Macro-économie / Taux / INSEE / inégalités / pauvreté / France / Emmanuel Macron
Macro-économie / Taux
INSEE / inégalités / pauvreté / France / Emmanuel Macron
Les inégalités progressent lentement mais sûrement
Des riches qui s’enrichissent et des pauvres plus nombreux
A la hausse des inégalités mise en lumière par l’Insee dans son dernier rapport sur le sujet (qui porte sur l'année 2018), il faut ajouter une hausse du nombre de Français pauvres (sous le seuil de 50% du niveau de vie médian) de 255 000 personnes, soit une augmentation du taux de pauvreté de 8% à 8,4%. Si, normalement, les rapports d’une année sur l’autre ne sont pas assez parlants, le directeur de l’Observatoire des inégalités Louis Maurin explique que cette fois-ci, la hausse est "trop forte pour qu’on ne s’y arrête pas". La moitié de ces personnes pauvres ont, de surcroît, un niveau de vie inférieur à 855 euros par mois (niveau stable par rapport à l’année précédente). Face à cette masse de pauvres, les 10% les plus riches ont eu tendance à s’enrichir entre 2017 et 2018, si bien que le rapport entre la masse des revenus perçue par ces derniers et celle des 40% les plus pauvres est passé de 1,06 à 1,12. Si ces inégalités "augmentent nettement", pondère l’Insee, elles ne dépassent toutefois pas le point le plus haut de 2011.
La responsabilité du politique
On peut s’interroger, face à cette hausse, sur l’effet de l’arrivée du chef de l’Etat Emmanuel Macron à l’issue des élection de 2017. Pour l’Insee, "la baisse des allocations logement (…) explique une part importante de la baisse du revenu des ménages modestes et de la hausse du taux de pauvreté". La réforme de la réduction du loyer de solidarité d’un côté et, de l’autre côté, la suppression de l’ISF (impôt sur la fortune), semblent en effet concorder avec l’augmentation significative que l’on observe entre 2017 et 2018, même si l’impact de ces deux décisions doit être relativisé.

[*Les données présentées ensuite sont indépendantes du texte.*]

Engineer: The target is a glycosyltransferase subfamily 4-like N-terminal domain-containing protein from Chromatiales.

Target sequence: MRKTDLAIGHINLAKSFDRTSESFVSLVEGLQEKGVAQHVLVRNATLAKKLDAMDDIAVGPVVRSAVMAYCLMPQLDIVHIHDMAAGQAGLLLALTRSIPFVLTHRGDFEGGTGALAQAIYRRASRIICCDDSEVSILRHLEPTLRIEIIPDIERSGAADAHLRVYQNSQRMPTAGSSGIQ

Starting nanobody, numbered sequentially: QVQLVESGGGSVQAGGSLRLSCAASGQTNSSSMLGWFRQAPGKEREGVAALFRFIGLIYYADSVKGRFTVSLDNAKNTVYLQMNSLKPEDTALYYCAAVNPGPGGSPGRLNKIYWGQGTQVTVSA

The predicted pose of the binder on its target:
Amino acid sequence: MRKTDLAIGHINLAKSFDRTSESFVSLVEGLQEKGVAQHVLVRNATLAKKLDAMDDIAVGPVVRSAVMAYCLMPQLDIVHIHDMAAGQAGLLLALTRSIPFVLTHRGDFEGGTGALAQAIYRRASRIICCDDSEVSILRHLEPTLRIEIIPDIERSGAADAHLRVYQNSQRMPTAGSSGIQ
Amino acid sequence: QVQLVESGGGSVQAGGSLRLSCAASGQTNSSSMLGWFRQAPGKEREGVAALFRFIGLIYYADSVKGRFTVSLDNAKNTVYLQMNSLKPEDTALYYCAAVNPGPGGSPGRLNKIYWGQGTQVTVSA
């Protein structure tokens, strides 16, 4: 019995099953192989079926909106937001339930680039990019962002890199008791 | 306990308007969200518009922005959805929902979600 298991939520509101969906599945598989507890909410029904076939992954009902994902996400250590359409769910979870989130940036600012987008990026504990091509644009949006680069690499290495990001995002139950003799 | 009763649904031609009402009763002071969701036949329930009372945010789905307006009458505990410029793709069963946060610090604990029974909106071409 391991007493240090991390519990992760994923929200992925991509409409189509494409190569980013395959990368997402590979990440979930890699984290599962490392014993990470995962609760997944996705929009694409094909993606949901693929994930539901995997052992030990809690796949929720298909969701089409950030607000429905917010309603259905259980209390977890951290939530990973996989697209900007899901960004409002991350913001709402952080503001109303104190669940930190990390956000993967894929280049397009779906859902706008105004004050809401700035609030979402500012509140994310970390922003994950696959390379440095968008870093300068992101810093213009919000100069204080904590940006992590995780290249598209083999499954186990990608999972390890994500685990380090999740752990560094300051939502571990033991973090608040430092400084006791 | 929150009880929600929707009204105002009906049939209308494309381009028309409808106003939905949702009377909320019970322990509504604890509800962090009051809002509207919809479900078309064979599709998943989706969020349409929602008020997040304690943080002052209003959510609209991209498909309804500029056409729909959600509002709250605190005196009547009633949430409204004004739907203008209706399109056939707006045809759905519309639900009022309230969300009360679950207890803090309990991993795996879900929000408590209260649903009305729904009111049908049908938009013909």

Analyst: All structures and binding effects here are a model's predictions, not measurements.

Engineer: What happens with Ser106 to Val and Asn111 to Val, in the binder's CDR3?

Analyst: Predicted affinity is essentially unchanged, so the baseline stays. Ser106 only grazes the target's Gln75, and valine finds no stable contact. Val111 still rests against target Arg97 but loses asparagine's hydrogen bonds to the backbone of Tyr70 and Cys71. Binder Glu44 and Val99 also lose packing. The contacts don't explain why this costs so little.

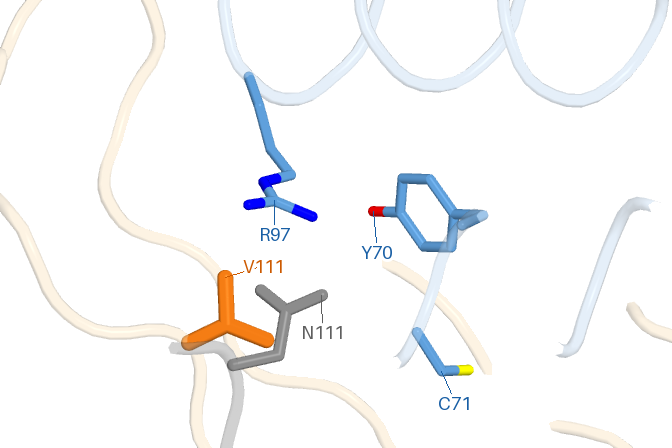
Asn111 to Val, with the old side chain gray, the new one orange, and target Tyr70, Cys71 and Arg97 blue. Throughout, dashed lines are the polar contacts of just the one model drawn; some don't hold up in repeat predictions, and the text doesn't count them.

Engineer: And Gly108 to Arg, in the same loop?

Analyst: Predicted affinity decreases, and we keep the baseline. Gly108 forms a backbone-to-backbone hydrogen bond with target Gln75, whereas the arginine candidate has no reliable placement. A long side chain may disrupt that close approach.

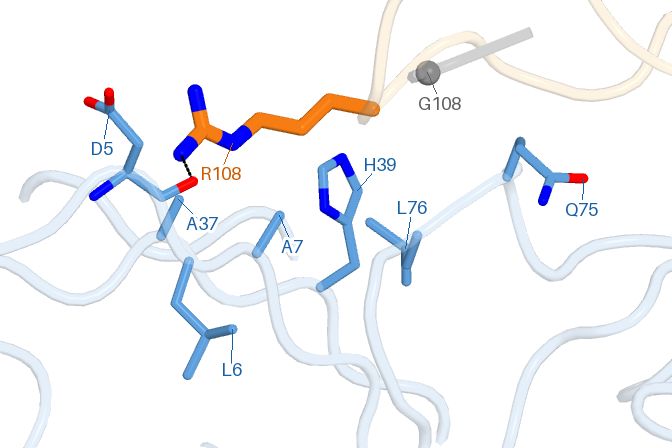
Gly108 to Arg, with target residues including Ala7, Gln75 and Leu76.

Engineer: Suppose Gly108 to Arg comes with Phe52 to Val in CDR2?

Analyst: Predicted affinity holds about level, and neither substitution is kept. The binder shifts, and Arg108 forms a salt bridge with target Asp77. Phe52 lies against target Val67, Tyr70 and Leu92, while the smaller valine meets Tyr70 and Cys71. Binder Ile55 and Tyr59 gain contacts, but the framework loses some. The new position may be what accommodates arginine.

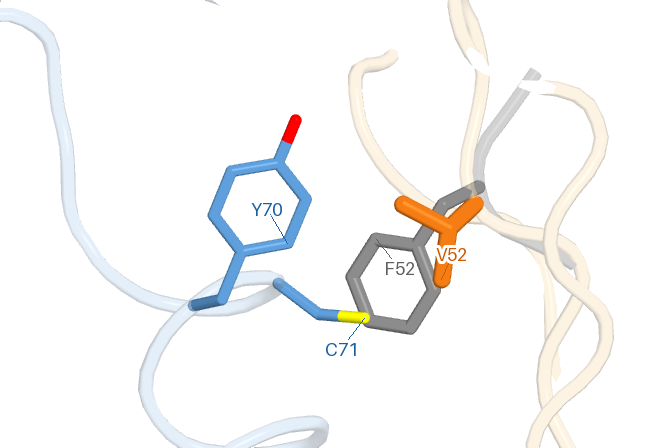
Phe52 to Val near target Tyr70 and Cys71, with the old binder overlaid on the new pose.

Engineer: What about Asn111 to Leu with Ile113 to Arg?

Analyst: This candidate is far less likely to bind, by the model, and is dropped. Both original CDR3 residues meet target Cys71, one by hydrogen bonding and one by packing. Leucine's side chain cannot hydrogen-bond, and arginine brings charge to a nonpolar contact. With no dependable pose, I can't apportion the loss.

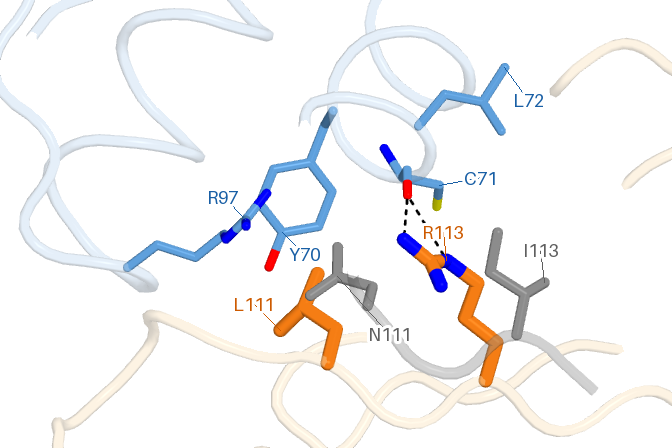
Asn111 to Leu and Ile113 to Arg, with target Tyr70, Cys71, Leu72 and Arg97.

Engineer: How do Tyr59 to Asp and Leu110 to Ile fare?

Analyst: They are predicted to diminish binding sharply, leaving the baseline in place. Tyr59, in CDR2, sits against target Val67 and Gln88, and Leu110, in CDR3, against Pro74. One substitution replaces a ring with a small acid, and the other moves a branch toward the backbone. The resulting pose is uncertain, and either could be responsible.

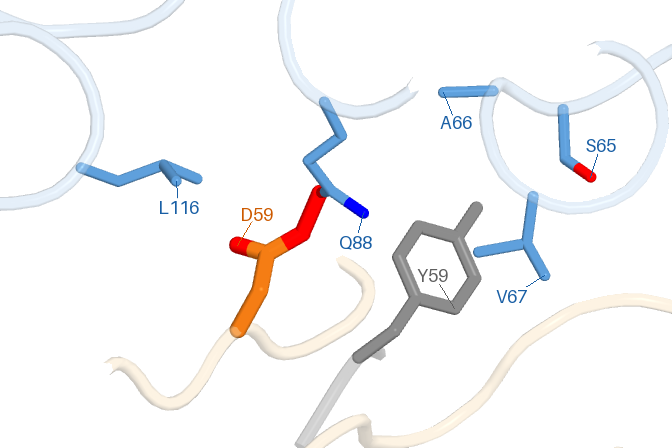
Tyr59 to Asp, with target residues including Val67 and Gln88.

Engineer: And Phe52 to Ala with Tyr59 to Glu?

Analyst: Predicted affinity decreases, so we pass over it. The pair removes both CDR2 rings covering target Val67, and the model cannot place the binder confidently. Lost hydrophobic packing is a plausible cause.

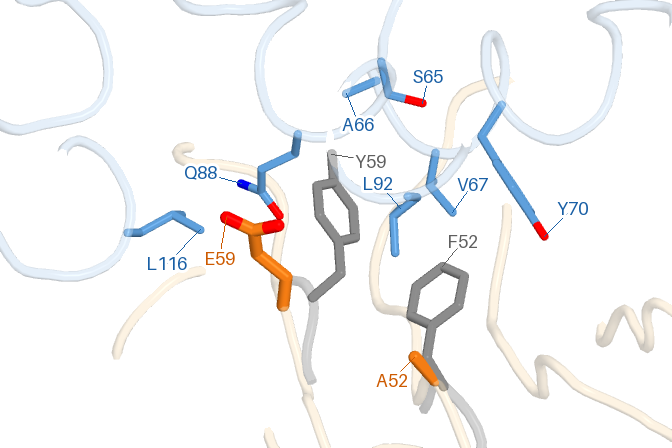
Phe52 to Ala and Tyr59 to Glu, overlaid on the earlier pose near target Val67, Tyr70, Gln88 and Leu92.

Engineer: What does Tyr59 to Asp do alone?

Ainsi, les locataires ont pu toucher des contreparties de la baisse des APL, ce qui fait que l’impact de cette baisse doit être moins fort que ce que l’Insee statue. Toutefois, la baisse de l’ISF a de réels effets sur le creusement des inégalités : les 5% les plus riches, soit la plupart de ceux qui devaient payer l’ISF, gagnent en moyenne 500 euros de plus sur l’année, soit l’équivalent de 15 jours de travail d’une personne au SMIC.
De surcroît, les populations les plus vulnérables pâtissent davantage des décisions politiques et sont en première ligne pour ces hausses d’inégalités : la proportion de retraités pauvres a progressé de 1,1 point entre 2017 et 2018, "alors qu’elle était relativement stable depuis 2014", précise l’Insee. De l’autre côté du spectre, les enfants de moins de 18 ans souffrent également d’une augmentation du taux de pauvreté, de 0,9 points pour atteindre 21% en 2018.

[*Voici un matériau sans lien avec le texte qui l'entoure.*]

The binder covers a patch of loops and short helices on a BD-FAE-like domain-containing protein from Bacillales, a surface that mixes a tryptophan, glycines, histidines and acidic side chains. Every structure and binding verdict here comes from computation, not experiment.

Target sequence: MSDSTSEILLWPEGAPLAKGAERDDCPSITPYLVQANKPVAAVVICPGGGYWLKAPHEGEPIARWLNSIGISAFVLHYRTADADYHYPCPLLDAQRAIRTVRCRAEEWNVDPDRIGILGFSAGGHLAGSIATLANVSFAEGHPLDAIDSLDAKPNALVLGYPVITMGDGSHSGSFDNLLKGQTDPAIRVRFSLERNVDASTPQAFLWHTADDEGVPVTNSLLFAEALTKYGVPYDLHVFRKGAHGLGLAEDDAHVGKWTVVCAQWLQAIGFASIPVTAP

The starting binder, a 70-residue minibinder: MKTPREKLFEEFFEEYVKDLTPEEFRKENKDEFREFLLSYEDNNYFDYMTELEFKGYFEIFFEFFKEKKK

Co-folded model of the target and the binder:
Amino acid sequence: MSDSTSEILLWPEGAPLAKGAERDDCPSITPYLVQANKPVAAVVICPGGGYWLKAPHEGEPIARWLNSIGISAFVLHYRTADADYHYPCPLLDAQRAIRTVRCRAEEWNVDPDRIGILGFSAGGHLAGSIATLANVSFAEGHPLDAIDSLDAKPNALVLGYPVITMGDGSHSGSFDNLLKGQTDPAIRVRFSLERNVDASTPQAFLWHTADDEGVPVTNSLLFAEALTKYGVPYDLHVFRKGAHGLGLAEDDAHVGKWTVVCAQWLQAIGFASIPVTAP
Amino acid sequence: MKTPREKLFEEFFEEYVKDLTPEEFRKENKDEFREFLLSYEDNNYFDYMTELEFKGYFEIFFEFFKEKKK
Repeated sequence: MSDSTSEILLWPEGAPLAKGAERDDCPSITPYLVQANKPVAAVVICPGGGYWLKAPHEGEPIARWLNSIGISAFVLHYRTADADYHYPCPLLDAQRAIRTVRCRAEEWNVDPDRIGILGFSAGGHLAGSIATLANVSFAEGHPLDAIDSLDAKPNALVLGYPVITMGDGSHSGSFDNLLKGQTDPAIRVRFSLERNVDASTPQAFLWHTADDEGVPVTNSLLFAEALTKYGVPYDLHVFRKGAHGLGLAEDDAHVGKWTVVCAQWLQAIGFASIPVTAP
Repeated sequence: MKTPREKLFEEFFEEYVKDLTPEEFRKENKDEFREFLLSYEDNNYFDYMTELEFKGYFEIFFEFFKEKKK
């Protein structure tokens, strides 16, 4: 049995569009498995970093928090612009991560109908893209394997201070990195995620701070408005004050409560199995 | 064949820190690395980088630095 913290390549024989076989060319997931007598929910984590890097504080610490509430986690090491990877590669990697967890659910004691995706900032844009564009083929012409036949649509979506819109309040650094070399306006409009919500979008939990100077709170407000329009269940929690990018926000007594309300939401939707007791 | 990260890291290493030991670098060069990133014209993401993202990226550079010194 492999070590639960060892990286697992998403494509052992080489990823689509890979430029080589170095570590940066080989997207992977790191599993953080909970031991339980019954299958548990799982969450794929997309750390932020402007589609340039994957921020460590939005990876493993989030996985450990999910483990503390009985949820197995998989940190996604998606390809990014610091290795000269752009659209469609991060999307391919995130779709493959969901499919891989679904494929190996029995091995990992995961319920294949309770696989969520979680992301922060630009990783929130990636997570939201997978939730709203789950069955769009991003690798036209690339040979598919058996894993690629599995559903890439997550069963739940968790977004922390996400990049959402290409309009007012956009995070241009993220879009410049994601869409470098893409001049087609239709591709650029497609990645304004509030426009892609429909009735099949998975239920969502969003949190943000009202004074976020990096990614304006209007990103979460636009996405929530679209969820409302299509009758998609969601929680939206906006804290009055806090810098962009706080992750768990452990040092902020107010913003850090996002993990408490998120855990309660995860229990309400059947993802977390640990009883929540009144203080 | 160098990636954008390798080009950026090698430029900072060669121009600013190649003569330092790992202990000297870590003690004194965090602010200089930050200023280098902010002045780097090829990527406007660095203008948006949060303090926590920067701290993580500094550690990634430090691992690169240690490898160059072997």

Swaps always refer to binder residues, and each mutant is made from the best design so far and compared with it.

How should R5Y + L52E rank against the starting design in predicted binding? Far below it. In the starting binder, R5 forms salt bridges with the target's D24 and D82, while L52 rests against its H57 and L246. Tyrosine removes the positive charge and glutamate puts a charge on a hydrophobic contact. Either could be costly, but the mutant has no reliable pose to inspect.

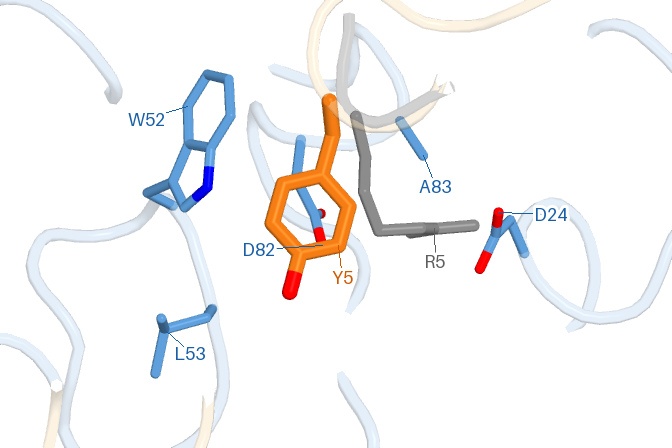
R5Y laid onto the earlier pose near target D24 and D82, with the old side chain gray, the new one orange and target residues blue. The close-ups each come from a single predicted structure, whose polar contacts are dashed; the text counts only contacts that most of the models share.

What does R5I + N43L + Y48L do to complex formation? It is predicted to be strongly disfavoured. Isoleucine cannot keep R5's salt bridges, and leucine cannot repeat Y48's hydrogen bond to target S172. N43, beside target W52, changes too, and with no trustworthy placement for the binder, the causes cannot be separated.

Une inscription dans le temps
Le problème principal que le rapport soulève, c’est la continuité de l’augmentation des inégalités. Si l’on prend le point bas de 2002, l’augmentation du nombres de pauvres au seuil de 50% de la médiane est de 35%. Depuis près de 20 ans, la France est "entrée dans une période longue de stagnation économique", explique Louis Maurin, où aucun politique ne parvient à endiguer la lente progression de la pauvreté. De la même manière, les différences de revenus entre les 10% les plus riches et les 40% les plus modestes n’arrêtent pas de se creuser. A la fin des années 1990, le rapport était de 1 ; en 2018, il était passé à 1,12. Une hausse continue qui trouve de nombreuses causes, mais dont personne encore ne semble trouver de solution efficace.